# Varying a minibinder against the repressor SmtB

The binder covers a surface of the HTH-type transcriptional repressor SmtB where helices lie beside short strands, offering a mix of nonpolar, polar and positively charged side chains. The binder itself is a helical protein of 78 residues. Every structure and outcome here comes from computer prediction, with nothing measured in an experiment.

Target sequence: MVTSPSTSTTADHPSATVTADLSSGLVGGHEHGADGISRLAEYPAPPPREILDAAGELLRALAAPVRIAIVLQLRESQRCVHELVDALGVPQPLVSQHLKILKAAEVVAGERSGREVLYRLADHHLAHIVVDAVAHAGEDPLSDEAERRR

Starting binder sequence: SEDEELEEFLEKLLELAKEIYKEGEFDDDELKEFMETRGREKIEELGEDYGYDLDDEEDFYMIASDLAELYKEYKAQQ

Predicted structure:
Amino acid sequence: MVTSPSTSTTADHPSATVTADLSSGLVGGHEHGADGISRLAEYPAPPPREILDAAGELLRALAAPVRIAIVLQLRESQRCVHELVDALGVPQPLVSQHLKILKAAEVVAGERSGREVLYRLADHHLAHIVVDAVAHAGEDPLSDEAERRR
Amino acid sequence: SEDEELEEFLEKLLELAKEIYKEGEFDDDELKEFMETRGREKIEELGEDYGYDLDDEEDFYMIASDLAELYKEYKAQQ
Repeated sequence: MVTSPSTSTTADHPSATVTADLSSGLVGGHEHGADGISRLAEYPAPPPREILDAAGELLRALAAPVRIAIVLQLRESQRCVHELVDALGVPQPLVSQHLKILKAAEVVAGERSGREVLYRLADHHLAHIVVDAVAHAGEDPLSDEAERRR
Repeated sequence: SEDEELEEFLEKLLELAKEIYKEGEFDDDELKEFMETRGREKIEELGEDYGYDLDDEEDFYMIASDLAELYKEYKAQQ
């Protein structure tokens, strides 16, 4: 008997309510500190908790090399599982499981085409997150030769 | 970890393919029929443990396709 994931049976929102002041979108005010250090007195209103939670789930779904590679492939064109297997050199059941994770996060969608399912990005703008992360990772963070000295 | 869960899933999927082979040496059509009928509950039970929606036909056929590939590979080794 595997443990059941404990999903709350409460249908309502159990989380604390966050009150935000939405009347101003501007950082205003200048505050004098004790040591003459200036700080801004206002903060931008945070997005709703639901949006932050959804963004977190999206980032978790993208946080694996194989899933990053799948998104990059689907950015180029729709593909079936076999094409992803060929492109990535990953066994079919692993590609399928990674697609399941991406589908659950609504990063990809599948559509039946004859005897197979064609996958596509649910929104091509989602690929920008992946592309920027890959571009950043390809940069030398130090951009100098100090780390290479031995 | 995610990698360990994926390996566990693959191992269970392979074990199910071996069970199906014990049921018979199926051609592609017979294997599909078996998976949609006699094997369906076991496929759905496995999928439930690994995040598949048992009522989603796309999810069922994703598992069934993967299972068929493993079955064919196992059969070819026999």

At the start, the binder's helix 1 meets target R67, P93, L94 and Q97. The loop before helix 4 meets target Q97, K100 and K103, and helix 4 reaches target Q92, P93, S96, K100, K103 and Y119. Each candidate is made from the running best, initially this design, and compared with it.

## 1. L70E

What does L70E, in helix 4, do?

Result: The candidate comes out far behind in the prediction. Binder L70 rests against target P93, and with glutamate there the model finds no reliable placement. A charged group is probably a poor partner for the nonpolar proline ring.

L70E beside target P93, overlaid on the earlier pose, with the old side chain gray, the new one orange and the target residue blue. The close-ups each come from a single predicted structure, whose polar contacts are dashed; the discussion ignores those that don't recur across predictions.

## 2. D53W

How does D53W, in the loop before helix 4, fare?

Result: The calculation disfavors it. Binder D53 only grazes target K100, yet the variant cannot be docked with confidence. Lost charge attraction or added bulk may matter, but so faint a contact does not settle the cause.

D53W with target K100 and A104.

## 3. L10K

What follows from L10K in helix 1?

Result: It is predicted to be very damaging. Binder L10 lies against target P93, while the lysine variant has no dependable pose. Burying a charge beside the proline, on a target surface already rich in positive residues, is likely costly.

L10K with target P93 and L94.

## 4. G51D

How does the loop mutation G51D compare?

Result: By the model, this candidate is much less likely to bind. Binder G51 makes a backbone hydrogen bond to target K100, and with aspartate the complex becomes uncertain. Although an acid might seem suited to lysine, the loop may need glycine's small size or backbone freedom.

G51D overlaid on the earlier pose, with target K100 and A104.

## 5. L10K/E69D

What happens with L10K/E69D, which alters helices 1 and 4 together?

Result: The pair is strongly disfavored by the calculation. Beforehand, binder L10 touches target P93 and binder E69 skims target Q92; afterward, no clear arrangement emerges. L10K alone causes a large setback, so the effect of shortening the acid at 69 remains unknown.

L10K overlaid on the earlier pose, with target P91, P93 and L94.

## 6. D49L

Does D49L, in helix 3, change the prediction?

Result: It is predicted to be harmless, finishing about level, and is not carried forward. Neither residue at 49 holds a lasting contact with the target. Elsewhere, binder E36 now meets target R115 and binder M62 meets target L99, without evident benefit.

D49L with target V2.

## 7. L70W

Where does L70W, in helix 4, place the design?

---

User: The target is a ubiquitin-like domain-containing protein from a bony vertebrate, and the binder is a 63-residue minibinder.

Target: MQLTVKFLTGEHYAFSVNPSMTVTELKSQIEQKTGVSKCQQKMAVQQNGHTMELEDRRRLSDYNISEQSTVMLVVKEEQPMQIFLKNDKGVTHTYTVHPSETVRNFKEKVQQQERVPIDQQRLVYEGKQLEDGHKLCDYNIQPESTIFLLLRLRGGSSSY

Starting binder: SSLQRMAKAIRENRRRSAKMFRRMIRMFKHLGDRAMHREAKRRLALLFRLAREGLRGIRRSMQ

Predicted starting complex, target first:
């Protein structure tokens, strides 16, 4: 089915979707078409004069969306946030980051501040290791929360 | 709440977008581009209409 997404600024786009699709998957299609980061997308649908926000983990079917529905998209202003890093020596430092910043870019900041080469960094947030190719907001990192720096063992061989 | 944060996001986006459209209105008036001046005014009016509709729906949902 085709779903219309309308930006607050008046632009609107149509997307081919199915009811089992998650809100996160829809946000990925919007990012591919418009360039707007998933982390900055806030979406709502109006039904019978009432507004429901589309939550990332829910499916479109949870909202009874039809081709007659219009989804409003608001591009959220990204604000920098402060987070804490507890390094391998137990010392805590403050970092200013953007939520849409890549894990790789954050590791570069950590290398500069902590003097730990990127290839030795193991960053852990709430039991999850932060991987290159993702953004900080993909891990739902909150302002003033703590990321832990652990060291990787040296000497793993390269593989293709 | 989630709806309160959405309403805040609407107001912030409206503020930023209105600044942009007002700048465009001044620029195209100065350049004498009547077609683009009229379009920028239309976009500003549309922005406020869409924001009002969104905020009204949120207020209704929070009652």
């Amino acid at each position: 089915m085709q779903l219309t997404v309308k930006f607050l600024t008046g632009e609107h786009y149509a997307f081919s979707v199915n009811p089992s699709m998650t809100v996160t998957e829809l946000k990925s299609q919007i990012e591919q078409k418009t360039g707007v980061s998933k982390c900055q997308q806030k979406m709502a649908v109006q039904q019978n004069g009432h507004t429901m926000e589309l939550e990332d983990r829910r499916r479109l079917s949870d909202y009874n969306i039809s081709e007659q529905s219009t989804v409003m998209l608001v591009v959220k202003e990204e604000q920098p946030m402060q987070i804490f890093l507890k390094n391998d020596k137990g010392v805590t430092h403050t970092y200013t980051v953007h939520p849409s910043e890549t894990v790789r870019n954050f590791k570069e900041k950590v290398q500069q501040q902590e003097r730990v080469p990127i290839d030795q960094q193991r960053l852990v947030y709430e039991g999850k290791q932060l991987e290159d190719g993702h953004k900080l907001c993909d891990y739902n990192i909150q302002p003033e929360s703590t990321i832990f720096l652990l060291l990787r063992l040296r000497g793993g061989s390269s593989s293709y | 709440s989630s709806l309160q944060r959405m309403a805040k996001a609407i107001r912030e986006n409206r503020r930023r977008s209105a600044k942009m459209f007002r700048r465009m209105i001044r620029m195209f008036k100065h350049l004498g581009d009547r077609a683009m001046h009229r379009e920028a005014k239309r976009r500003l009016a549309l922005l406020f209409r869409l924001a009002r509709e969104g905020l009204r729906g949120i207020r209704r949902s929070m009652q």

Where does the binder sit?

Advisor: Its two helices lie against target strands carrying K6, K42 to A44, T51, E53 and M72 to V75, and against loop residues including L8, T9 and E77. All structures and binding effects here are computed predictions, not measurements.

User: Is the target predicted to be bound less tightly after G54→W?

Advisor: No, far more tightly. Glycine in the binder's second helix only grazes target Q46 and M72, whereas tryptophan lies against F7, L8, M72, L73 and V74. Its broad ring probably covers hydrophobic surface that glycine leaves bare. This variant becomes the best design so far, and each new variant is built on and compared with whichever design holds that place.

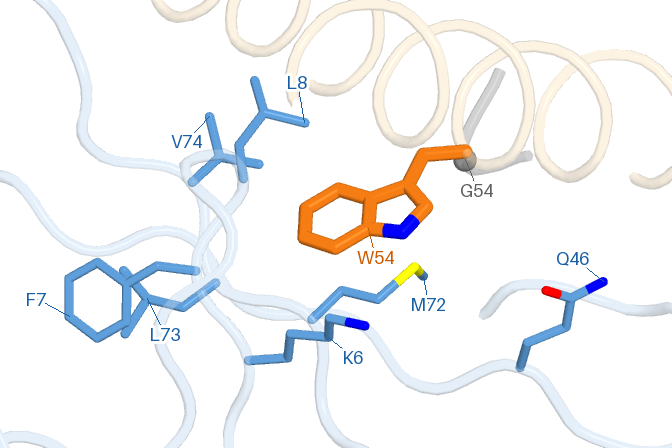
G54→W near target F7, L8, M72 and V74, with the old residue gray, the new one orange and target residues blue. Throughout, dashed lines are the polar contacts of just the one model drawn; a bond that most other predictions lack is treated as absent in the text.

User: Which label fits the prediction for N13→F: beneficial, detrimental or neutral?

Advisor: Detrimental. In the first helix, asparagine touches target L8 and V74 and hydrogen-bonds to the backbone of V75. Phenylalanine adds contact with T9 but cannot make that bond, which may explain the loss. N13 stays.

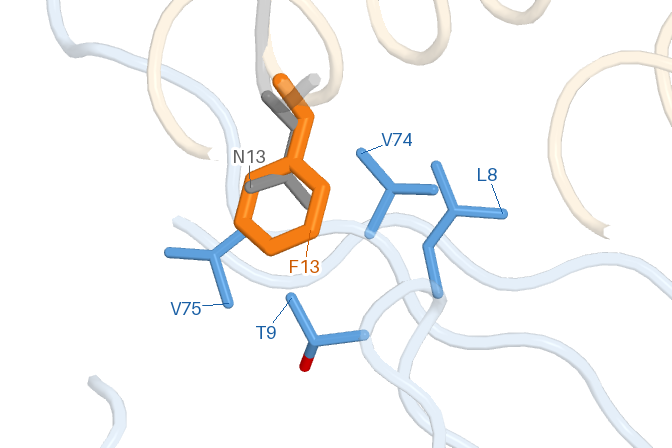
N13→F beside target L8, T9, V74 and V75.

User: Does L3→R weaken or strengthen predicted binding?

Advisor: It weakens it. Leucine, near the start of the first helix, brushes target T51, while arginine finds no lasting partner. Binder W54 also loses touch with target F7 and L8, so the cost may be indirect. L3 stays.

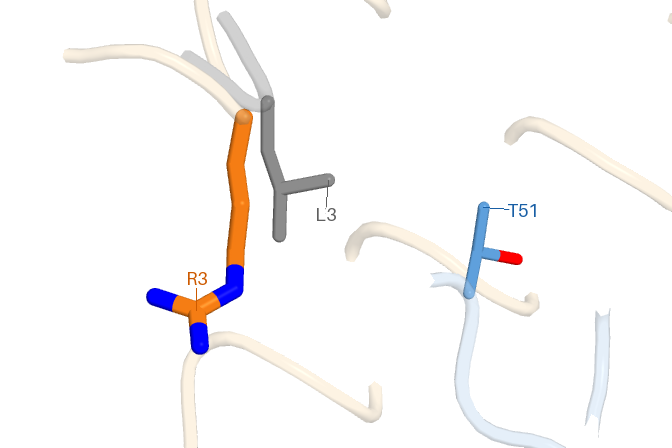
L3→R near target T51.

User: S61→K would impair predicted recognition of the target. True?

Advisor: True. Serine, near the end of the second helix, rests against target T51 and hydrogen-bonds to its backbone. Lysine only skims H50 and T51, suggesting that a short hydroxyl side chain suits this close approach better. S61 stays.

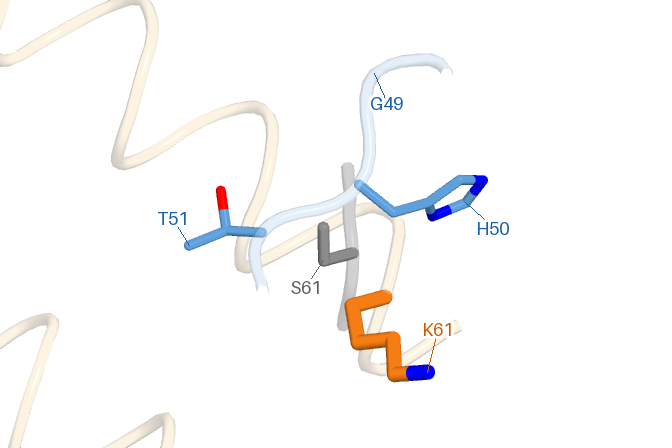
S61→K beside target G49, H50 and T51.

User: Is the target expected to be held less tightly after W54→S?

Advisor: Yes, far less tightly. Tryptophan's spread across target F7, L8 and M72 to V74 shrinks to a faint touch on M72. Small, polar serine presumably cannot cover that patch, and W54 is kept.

What the task requires: Given the listing above, retype only the span of lines from the line with "G54→W near target" up to and including the line with "S61→K beside target G49, H50 and T51.", exactly as it stands and without pictures.

Answer to this problem:
G54→W near target F7, L8, M72 and V74, with the old residue gray, the new one orange and target residues blue. Throughout, dashed lines are the polar contacts of just the one model drawn; a bond that most other predictions lack is treated as absent in the text.

User: Which label fits the prediction for N13→F: beneficial, detrimental or neutral?

Advisor: Detrimental. In the first helix, asparagine touches target L8 and V74 and hydrogen-bonds to the backbone of V75. Phenylalanine adds contact with T9 but cannot make that bond, which may explain the loss. N13 stays.

N13→F beside target L8, T9, V74 and V75.

User: Does L3→R weaken or strengthen predicted binding?

Advisor: It weakens it. Leucine, near the start of the first helix, brushes target T51, while arginine finds no lasting partner. Binder W54 also loses touch with target F7 and L8, so the cost may be indirect. L3 stays.

L3→R near target T51.

User: S61→K would impair predicted recognition of the target. True?

Advisor: True. Serine, near the end of the second helix, rests against target T51 and hydrogen-bonds to its backbone. Lysine only skims H50 and T51, suggesting that a short hydroxyl side chain suits this close approach better. S61 stays.

S61→K beside target G49, H50 and T51.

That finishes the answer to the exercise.